Una vez terminada nuestra mísera comida, se sirvió el banquete del propio rey y de sus cortesanos: grandes y humeantes fuentes llenas de carne y adornadas con pasteles de maíz teñidos y formando flores. A nadie le cupo la menor duda acerca del origen de aquella carne: esta matanza se había hecho en el templo. La cara de Cortés se volvió cenicienta; todos los españoles parecían sentirse enfermos.

Para empeorar las cosas con respecto a Cortés, muchos de los cortesanos estaban allí con su pareja, un amante varón; ésta era una costumbre bastante corriente en todas partes, pero especialmente frecuente y estimulada en Xocotlán. Ahora estos amantes aparecían cogidos con afecto de las manos, orgullosos de presumir de su pareja ante los recién llegados.
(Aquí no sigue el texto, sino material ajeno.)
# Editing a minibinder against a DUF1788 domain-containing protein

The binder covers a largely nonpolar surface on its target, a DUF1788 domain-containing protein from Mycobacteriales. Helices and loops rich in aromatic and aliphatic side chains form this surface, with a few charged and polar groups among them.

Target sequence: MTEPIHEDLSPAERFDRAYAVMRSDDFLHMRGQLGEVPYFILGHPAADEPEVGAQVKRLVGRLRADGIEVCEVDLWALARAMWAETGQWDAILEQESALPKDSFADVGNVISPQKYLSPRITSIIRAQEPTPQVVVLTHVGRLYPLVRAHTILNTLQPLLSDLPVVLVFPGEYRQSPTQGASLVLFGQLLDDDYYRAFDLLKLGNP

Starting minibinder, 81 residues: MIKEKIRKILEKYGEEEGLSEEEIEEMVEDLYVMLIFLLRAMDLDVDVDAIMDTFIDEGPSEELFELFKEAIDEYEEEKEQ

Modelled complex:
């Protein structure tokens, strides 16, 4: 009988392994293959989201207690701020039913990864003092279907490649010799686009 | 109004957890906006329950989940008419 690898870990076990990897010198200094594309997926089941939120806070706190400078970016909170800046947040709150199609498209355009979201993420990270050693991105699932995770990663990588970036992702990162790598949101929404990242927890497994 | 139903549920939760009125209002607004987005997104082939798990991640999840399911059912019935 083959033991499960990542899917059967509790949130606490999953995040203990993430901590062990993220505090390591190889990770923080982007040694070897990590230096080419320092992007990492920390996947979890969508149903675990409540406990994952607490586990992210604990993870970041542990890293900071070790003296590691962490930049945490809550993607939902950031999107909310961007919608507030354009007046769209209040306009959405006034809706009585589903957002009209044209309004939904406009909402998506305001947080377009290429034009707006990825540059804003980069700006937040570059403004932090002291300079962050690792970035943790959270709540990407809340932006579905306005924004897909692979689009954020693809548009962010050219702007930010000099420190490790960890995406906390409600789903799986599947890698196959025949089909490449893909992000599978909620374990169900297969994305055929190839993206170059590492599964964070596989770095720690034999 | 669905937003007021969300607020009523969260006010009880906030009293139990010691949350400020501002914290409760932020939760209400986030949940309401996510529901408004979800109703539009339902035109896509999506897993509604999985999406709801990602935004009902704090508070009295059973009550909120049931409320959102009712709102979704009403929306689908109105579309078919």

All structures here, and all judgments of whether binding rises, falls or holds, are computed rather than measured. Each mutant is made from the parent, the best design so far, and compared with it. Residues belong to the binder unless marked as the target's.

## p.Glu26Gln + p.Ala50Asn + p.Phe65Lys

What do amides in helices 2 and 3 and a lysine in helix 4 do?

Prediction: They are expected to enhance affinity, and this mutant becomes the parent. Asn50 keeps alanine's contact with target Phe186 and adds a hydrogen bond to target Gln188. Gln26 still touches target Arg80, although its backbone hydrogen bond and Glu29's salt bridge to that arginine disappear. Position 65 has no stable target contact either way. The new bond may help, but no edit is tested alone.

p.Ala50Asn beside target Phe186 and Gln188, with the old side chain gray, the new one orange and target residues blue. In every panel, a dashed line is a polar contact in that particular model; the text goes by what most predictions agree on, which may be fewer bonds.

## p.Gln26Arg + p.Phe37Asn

Se acariciaban mutuamente, pero yo no vi nada indecoroso.

Cortés mantuvo los ojos clavados en la escena por un momento, después dio un golpe tan fuerte sobre la mesa con el recipiente de donde bebía que lo rompió en pedazos. Se puso de pie.

– ¡Diles que todo esto es abominable a los ojos de Dios! Deben apartarse del canibalismo, de la sodomía y de la adoración de los demonios.

El rey Madre del Huerto reflexionó sobre el conjunto de exhortaciones, después deliberadamente rodeó con su robusto brazo la cintura del joven más cercano.

– Pensaremos sobre ello. Los sacrificios y la absorción de fuerza a través de la carne de las ofrendas es una cuestión religiosa. Consultaremos a los sacerdotes. Pero la mutua atracción de los hombres jóvenes es parte de la naturaleza. Si los españoles desean cambiar la naturaleza, son ellos quienes deben realizar el milagro, no yo. Personalmente, creo que este punto de vista es necio y antinatural.

Traté de traducirlo y fracasé. Aguilar no podía ayudarme, porque todo cuanto podía hacer era tartamudear y enrojecer. Pero mi señor comprendió que sus demandas habían sido rechazadas.

Yo le dije a Madre del Huerto:

– Con el tiempo comprenderás el acierto de lo que aquí se ha dicho. Nosotros no queremos pelearnos.

Madre del Huerto asintió amablemente, pero Cortés se apartó de allí pesaroso. Yo sabía que su conciencia, su esencia divina, había sido ofendida.